= Singapore Airlines International Cup =

Horse race in Singapore

The Singapore Airlines International Cup was a Group 1 flat horse race in Singapore open to thoroughbreds aged three years or older. It was run at Kranji over a distance of 2,000 metres (about 1¼ miles), in May each year. It was discontinued from 2016.

It was established as an international event at the newly opened Kranji Racecourse in 2000. This was after the Singapore Derby had lost its international status, and was restricted to domestic horses only. The event was sponsored by Singapore Airlines since its inception, and it attained Group 1 status in 2002.

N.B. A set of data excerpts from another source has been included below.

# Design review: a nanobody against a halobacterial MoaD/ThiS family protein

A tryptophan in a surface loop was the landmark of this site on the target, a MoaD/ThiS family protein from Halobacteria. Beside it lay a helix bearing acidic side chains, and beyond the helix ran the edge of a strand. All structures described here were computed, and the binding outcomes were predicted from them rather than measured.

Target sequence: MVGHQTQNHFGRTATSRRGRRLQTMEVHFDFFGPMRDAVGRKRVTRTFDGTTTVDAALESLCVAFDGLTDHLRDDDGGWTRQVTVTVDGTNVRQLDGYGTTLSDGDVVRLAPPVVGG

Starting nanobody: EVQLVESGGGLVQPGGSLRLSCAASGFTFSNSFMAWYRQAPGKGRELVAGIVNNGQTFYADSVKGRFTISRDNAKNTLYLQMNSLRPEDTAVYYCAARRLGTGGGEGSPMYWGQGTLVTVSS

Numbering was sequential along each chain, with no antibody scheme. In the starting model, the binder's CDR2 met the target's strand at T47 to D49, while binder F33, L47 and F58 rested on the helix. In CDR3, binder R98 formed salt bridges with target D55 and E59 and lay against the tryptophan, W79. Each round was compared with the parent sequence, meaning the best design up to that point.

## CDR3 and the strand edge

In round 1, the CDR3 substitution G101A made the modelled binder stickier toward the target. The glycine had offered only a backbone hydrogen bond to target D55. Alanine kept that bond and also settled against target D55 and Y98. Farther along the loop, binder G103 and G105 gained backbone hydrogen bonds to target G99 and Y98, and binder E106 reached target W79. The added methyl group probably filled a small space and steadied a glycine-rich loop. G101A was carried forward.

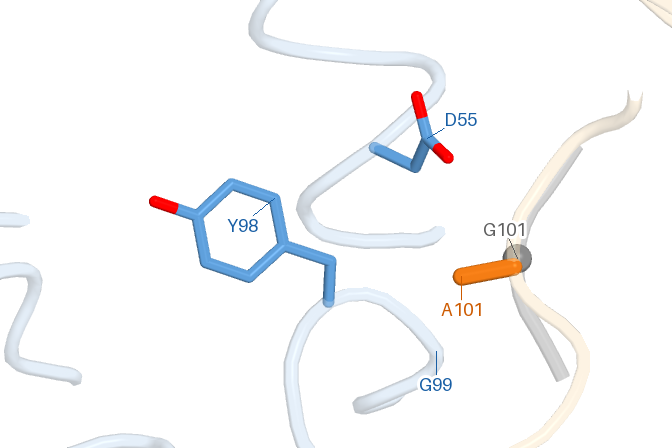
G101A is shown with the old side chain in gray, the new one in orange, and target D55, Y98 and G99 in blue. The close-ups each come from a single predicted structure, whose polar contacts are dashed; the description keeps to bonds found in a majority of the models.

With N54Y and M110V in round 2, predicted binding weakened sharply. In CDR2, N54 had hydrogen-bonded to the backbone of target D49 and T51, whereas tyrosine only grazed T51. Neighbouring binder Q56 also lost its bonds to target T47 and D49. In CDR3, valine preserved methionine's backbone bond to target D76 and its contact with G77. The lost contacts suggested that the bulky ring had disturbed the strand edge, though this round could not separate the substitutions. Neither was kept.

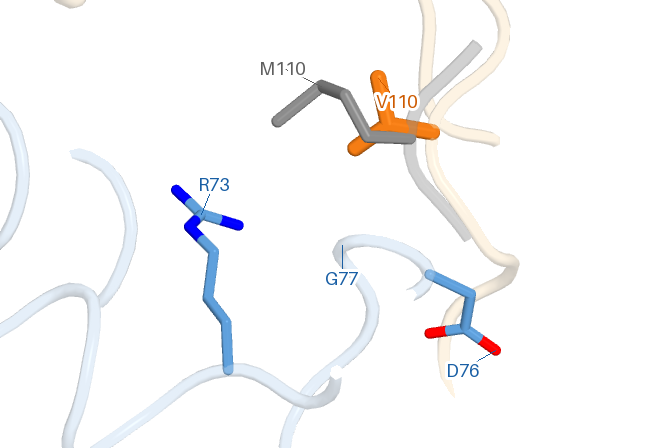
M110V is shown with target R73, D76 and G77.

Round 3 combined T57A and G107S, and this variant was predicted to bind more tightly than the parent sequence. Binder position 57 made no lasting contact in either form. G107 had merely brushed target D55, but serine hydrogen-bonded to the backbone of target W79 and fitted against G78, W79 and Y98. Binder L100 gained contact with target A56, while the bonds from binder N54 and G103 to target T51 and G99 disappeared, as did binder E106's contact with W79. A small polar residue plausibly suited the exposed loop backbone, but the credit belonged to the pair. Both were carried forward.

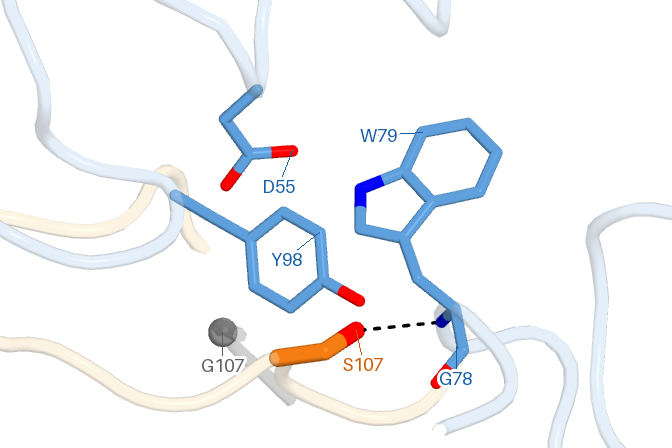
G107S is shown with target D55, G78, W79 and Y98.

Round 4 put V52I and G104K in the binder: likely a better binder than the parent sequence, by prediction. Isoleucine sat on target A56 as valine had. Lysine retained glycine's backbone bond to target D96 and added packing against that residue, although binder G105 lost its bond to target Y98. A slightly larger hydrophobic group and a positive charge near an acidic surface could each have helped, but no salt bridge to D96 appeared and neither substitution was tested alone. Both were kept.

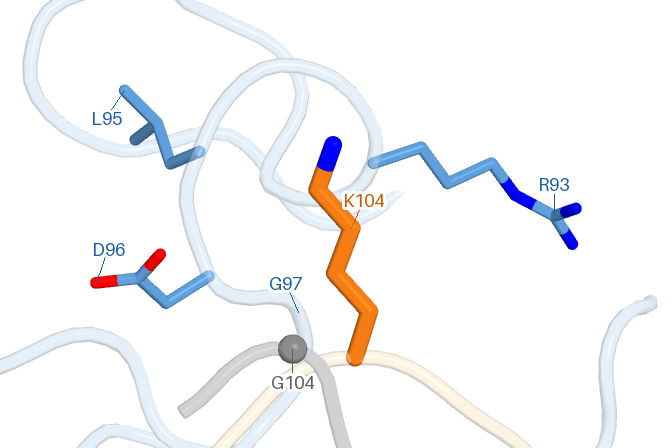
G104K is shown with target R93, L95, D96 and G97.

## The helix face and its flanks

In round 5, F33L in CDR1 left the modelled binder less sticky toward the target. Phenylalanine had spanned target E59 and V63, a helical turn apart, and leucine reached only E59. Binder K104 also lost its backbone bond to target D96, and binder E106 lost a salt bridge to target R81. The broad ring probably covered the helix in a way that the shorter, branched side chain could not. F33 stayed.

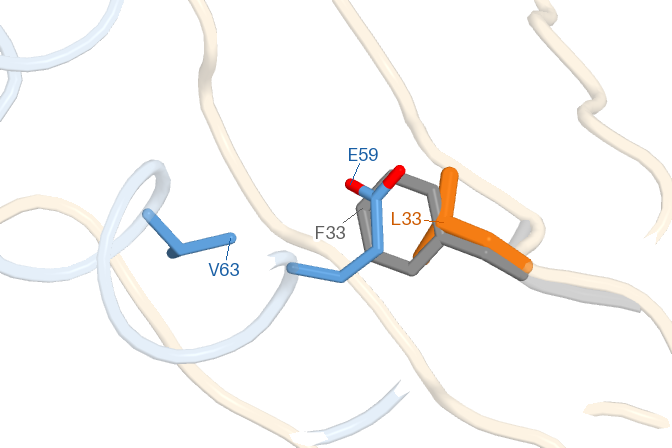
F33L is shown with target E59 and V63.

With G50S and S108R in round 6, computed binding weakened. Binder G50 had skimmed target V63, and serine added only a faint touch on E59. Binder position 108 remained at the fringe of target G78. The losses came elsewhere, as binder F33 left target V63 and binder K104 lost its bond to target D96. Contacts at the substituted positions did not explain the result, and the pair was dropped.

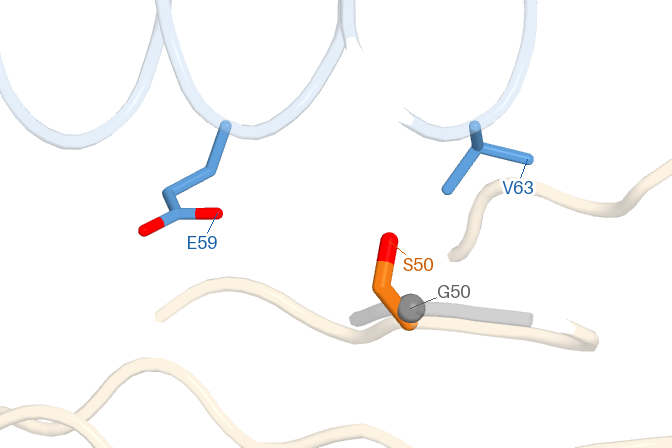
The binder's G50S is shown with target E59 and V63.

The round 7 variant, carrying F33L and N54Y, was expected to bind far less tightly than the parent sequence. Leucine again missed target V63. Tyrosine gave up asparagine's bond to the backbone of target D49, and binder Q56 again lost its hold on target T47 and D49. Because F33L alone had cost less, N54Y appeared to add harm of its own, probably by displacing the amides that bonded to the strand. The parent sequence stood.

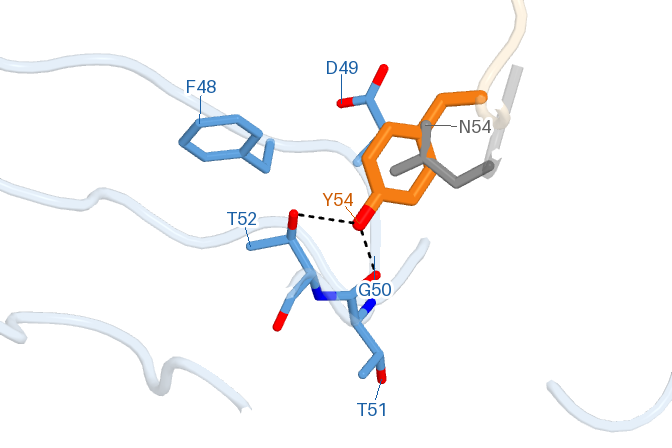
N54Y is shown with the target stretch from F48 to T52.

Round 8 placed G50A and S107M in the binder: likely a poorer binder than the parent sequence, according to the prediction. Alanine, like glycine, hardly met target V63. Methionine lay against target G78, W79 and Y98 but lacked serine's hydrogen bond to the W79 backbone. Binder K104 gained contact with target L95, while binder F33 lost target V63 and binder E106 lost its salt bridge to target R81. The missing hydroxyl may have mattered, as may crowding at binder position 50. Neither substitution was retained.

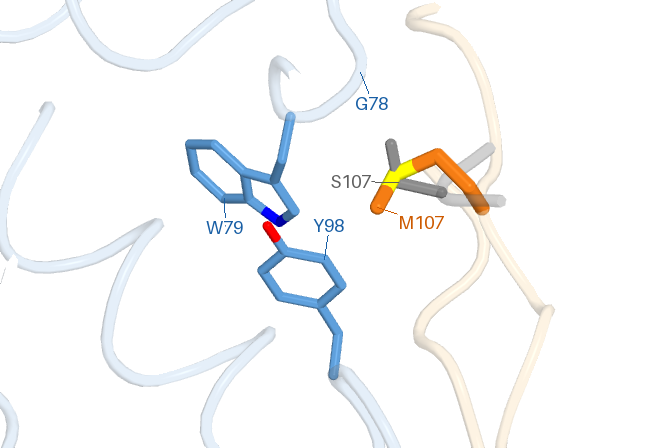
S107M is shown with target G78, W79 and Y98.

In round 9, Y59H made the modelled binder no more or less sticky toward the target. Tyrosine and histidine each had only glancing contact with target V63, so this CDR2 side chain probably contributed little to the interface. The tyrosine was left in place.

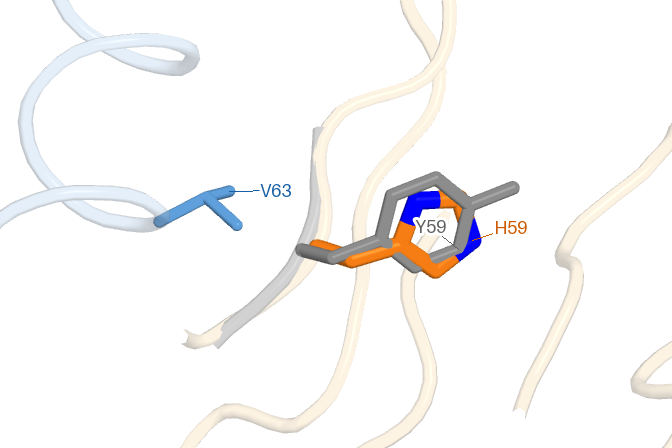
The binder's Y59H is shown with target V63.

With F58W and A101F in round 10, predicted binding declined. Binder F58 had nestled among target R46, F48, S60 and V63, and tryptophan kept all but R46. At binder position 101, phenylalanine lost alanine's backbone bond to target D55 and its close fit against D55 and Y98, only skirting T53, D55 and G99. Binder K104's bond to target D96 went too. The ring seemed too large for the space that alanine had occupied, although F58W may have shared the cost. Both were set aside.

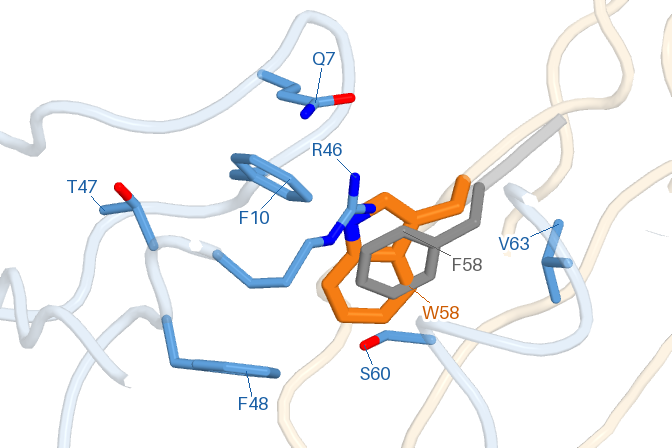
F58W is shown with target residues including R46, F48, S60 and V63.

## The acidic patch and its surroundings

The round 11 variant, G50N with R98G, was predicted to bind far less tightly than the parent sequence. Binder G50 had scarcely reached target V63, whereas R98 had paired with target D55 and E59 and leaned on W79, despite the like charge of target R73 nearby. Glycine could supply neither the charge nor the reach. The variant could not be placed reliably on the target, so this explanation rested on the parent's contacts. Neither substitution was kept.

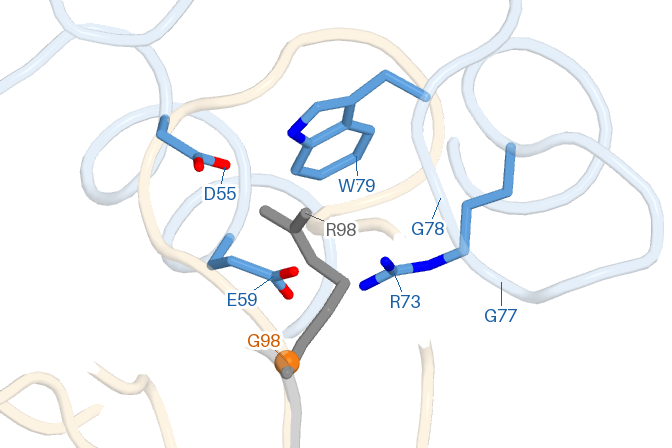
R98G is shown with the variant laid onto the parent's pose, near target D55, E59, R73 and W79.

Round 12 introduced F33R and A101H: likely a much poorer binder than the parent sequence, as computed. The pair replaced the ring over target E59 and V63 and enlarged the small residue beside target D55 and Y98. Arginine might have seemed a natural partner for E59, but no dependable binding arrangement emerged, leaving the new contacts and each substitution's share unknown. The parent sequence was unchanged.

The last Cup race was run in 2015 and was discontinued thereafter.

In 2024 horse racing in Singapore was ceased.

==Winners==
| Year | Winner (Country) | Age | Jockey | Trainer | Owner | Time |
| 2000 | Ouzo (SIN) | 7 | Saimee Jumaat | Malcolm Thwaites | Eres Tu No. 2 Stable | 2:03.4 |
| 2001 | Endless Hall (ENG) | 5 | Jamie Spencer | Luca Cumani | Il Paralupo Syndicate | 2:00.8 |
| 2002 | Grandera (UAE) | 4 | Frankie Dettori | Saeed bin Suroor | Godolphin | 2:01.3 |
| 2003 | no race | | | | | |
| 2004 | Epalo (GER) | 5 | Andrasch Starke | Andreas Schütz | Gary A. Tanaka | 2:02.6 |
| 2005 | Mummify (AUS) | 6 | Danny Nikolic | Lee Freedman | Mark Pejic et al. | 2:05.0 |
| 2006 | Cosmo Bulk (JPN) | 5 | Fuyuki Igarashi | Kazunori Tabe | Misako Okada | 2:06.5 |
| 2007 | Shadow Gate (JPN) | 5 | Katsuharu Tanaka | Yukihiro Kato | Tomokazu Iizuka | 2:04.0 |
| 2008 | Jay Peg (SAF) | 5 | Anton Marcus | Herman Brown | Marsh Shirtliff et al. | 2:00.9 |
| 2009 | Glória de Campeão (BRA) | 6 | T. J. Pereira | Pascal Bary | Stefan Friborg | 1:59.2 |
| 2010 | Lizards Desire (SAF) | 4 | Kevin Shea | Mike de Kock | Mohammed bin Khalifa Al Maktoum | 2.02.12 |
| 2011 | Gitano Hernando (SAF) | 6 | Grey Schofield | Herman Brown | Ramzan Kadyrov | 2.03.93 |
| 2012 | Chinchon (FRA) | 7 | Olivier Doleuze | Carlos Laffon-Parias | Sarl Darpat France | 2:04.43 |
| 2013 | Military Attack (HKG) | 5 | Zac Purton | John Moore | Steven Lo Kit Sing & Canny Leung | 1:59.58 |
| 2014 | Dan Excel (HKG) | 6 | Tommy Berry | John Moore | David Philip Boehm | 1:59.07 |
| 2015 | Dan Excel (HKG) | 7 | Tommy Berry | John Moore | David Philip Boehm | 2:01.52 |

 The 2003 running was cancelled due to the SARS outbreak in Asia.